PROBLEM REQUIREMENTS –
Without including any pictures, copy each entry below exactly.
▬▬▬▬▬▬▬▬▬▬
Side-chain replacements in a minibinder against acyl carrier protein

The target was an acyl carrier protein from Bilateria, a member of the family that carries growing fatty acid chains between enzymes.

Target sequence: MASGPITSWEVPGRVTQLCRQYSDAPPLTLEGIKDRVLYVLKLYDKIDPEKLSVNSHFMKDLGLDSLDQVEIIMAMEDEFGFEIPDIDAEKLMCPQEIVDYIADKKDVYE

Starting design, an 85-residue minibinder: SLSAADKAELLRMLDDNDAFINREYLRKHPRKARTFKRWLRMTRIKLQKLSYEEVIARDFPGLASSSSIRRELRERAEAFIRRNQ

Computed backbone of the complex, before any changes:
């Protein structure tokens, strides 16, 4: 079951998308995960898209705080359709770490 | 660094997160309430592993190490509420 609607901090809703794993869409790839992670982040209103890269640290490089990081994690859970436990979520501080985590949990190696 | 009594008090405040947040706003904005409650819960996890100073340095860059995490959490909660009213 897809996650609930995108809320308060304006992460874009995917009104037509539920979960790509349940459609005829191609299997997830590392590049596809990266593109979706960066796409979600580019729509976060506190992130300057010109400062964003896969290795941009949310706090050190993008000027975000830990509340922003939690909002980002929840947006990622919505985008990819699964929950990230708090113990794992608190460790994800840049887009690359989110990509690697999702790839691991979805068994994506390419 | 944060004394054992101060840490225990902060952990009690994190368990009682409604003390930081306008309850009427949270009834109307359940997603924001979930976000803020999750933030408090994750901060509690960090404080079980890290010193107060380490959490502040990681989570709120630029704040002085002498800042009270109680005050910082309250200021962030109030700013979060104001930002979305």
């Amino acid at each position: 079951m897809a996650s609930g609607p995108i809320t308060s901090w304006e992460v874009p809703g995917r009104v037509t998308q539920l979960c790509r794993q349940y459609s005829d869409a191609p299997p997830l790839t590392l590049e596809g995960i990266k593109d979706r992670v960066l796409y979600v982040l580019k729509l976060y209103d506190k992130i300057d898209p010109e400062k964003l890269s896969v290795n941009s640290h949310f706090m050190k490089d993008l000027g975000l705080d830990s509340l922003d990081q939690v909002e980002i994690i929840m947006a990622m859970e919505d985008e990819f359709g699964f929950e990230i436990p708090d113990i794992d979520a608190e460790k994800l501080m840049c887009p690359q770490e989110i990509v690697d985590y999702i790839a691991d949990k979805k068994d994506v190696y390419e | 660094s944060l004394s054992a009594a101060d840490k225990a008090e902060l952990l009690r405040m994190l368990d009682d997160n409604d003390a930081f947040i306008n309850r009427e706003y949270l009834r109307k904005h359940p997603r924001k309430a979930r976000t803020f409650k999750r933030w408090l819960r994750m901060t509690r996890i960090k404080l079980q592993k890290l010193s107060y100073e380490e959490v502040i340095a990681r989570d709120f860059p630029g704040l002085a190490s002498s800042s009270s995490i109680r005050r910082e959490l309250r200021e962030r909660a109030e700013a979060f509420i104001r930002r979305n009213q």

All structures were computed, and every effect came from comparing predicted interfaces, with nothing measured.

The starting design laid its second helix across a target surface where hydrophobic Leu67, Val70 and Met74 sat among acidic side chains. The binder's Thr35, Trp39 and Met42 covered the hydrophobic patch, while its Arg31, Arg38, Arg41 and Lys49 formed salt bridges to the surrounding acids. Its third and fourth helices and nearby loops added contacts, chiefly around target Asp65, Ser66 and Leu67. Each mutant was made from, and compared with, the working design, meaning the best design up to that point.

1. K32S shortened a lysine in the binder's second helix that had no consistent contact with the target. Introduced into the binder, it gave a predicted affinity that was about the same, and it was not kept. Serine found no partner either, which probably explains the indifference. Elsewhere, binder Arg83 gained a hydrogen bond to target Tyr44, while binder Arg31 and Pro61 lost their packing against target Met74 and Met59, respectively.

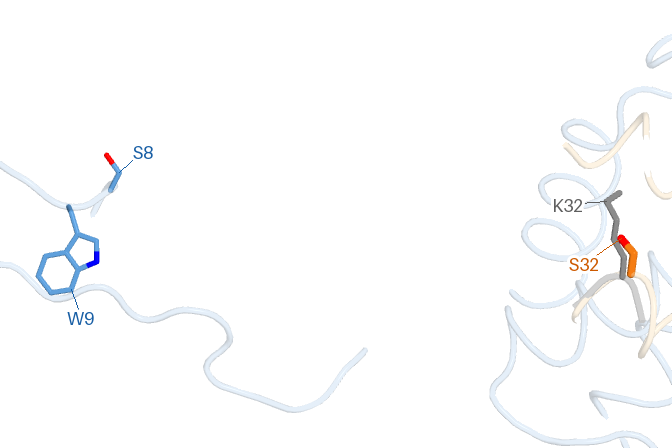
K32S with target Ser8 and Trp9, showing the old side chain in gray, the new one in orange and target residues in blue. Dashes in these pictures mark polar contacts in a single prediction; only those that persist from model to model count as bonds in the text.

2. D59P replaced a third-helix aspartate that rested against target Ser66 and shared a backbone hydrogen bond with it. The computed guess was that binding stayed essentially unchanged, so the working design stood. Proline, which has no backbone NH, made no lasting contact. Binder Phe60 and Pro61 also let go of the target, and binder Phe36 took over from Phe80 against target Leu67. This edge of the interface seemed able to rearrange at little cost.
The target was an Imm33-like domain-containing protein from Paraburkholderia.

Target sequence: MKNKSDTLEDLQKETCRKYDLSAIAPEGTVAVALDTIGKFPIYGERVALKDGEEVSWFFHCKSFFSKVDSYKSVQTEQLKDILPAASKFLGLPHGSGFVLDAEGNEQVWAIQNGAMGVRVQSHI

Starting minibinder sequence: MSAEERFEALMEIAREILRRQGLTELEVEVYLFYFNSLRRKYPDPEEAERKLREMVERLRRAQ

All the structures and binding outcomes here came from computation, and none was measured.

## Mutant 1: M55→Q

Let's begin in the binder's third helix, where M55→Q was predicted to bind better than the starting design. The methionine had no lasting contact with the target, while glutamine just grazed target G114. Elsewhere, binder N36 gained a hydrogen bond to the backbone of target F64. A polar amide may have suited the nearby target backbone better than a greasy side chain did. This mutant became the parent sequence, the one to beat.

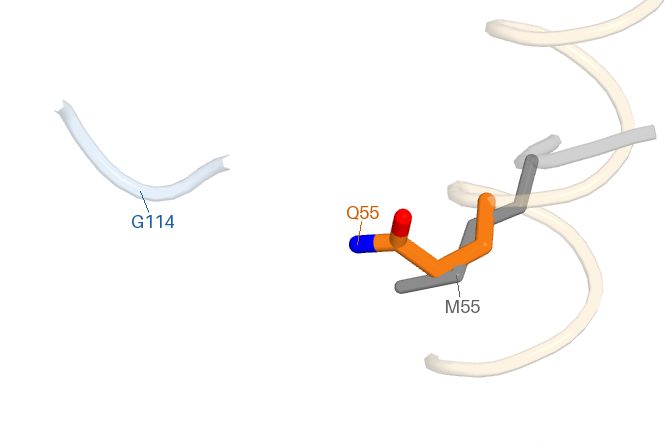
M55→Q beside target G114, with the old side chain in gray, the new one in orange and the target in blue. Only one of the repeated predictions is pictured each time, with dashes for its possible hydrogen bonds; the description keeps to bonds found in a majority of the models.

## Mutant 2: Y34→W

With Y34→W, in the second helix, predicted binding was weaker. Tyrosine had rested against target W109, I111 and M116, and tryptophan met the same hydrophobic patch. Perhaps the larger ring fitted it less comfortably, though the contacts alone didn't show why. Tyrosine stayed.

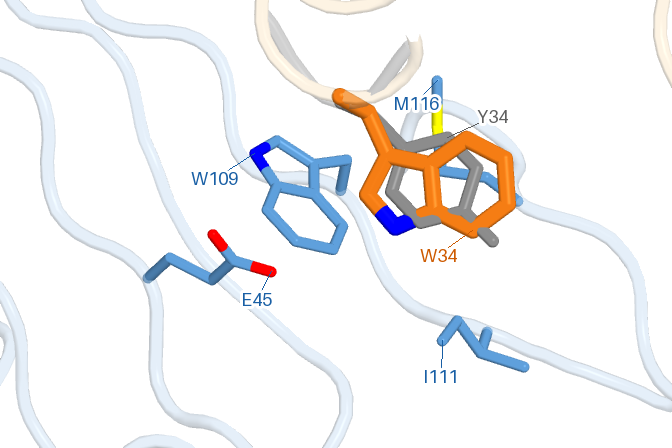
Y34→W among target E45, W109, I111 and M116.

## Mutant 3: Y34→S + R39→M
▬▬▬▬▬▬▬▬▬▬
SOLUTION TO THIS PROBLEM –
Side-chain replacements in a minibinder against acyl carrier protein

The target was an acyl carrier protein from Bilateria, a member of the family that carries growing fatty acid chains between enzymes.

Target sequence: MASGPITSWEVPGRVTQLCRQYSDAPPLTLEGIKDRVLYVLKLYDKIDPEKLSVNSHFMKDLGLDSLDQVEIIMAMEDEFGFEIPDIDAEKLMCPQEIVDYIADKKDVYE

Starting design, an 85-residue minibinder: SLSAADKAELLRMLDDNDAFINREYLRKHPRKARTFKRWLRMTRIKLQKLSYEEVIARDFPGLASSSSIRRELRERAEAFIRRNQ

Computed backbone of the complex, before any changes:
């Protein structure tokens, strides 16, 4: 079951998308995960898209705080359709770490 | 660094997160309430592993190490509420 609607901090809703794993869409790839992670982040209103890269640290490089990081994690859970436990979520501080985590949990190696 | 009594008090405040947040706003904005409650819960996890100073340095860059995490959490909660009213 897809996650609930995108809320308060304006992460874009995917009104037509539920979960790509349940459609005829191609299997997830590392590049596809990266593109979706960066796409979600580019729509976060506190992130300057010109400062964003896969290795941009949310706090050190993008000027975000830990509340922003939690909002980002929840947006990622919505985008990819699964929950990230708090113990794992608190460790994800840049887009690359989110990509690697999702790839691991979805068994994506390419 | 944060004394054992101060840490225990902060952990009690994190368990009682409604003390930081306008309850009427949270009834109307359940997603924001979930976000803020999750933030408090994750901060509690960090404080079980890290010193107060380490959490502040990681989570709120630029704040002085002498800042009270109680005050910082309250200021962030109030700013979060104001930002979305």
């Amino acid at each position: 079951m897809a996650s609930g609607p995108i809320t308060s901090w304006e992460v874009p809703g995917r009104v037509t998308q539920l979960c790509r794993q349940y459609s005829d869409a191609p299997p997830l790839t590392l590049e596809g995960i990266k593109d979706r992670v960066l796409y979600v982040l580019k729509l976060y209103d506190k992130i300057d898209p010109e400062k964003l890269s896969v290795n941009s640290h949310f706090m050190k490089d993008l000027g975000l705080d830990s509340l922003d990081q939690v909002e980002i994690i929840m947006a990622m859970e919505d985008e990819f359709g699964f929950e990230i436990p708090d113990i794992d979520a608190e460790k994800l501080m840049c887009p690359q770490e989110i990509v690697d985590y999702i790839a691991d949990k979805k068994d994506v190696y390419e | 660094s944060l004394s054992a009594a101060d840490k225990a008090e902060l952990l009690r405040m994190l368990d009682d997160n409604d003390a930081f947040i306008n309850r009427e706003y949270l009834r109307k904005h359940p997603r924001k309430a979930r976000t803020f409650k999750r933030w408090l819960r994750m901060t509690r996890i960090k404080l079980q592993k890290l010193s107060y100073e380490e959490v502040i340095a990681r989570d709120f860059p630029g704040l002085a190490s002498s800042s009270s995490i109680r005050r910082e959490l309250r200021e962030r909660a109030e700013a979060f509420i104001r930002r979305n009213q």

All structures were computed, and every effect came from comparing predicted interfaces, with nothing measured.

The starting design laid its second helix across a target surface where hydrophobic Leu67, Val70 and Met74 sat among acidic side chains. The binder's Thr35, Trp39 and Met42 covered the hydrophobic patch, while its Arg31, Arg38, Arg41 and Lys49 formed salt bridges to the surrounding acids. Its third and fourth helices and nearby loops added contacts, chiefly around target Asp65, Ser66 and Leu67. Each mutant was made from, and compared with, the working design, meaning the best design up to that point.

1. K32S shortened a lysine in the binder's second helix that had no consistent contact with the target. Introduced into the binder, it gave a predicted affinity that was about the same, and it was not kept. Serine found no partner either, which probably explains the indifference. Elsewhere, binder Arg83 gained a hydrogen bond to target Tyr44, while binder Arg31 and Pro61 lost their packing against target Met74 and Met59, respectively.

K32S with target Ser8 and Trp9, showing the old side chain in gray, the new one in orange and target residues in blue. Dashes in these pictures mark polar contacts in a single prediction; only those that persist from model to model count as bonds in the text.

2. D59P replaced a third-helix aspartate that rested against target Ser66 and shared a backbone hydrogen bond with it. The computed guess was that binding stayed essentially unchanged, so the working design stood. Proline, which has no backbone NH, made no lasting contact. Binder Phe60 and Pro61 also let go of the target, and binder Phe36 took over from Phe80 against target Leu67. This edge of the interface seemed able to rearrange at little cost.
The target was an Imm33-like domain-containing protein from Paraburkholderia.

Target sequence: MKNKSDTLEDLQKETCRKYDLSAIAPEGTVAVALDTIGKFPIYGERVALKDGEEVSWFFHCKSFFSKVDSYKSVQTEQLKDILPAASKFLGLPHGSGFVLDAEGNEQVWAIQNGAMGVRVQSHI

Starting minibinder sequence: MSAEERFEALMEIAREILRRQGLTELEVEVYLFYFNSLRRKYPDPEEAERKLREMVERLRRAQ

All the structures and binding outcomes here came from computation, and none was measured.

## Mutant 1: M55→Q

Let's begin in the binder's third helix, where M55→Q was predicted to bind better than the starting design. The methionine had no lasting contact with the target, while glutamine just grazed target G114. Elsewhere, binder N36 gained a hydrogen bond to the backbone of target F64. A polar amide may have suited the nearby target backbone better than a greasy side chain did. This mutant became the parent sequence, the one to beat.

M55→Q beside target G114, with the old side chain in gray, the new one in orange and the target in blue. Only one of the repeated predictions is pictured each time, with dashes for its possible hydrogen bonds; the description keeps to bonds found in a majority of the models.

## Mutant 2: Y34→W

With Y34→W, in the second helix, predicted binding was weaker. Tyrosine had rested against target W109, I111 and M116, and tryptophan met the same hydrophobic patch. Perhaps the larger ring fitted it less comfortably, though the contacts alone didn't show why. Tyrosine stayed.

Y34→W among target E45, W109, I111 and M116.

## Mutant 3: Y34→S + R39→M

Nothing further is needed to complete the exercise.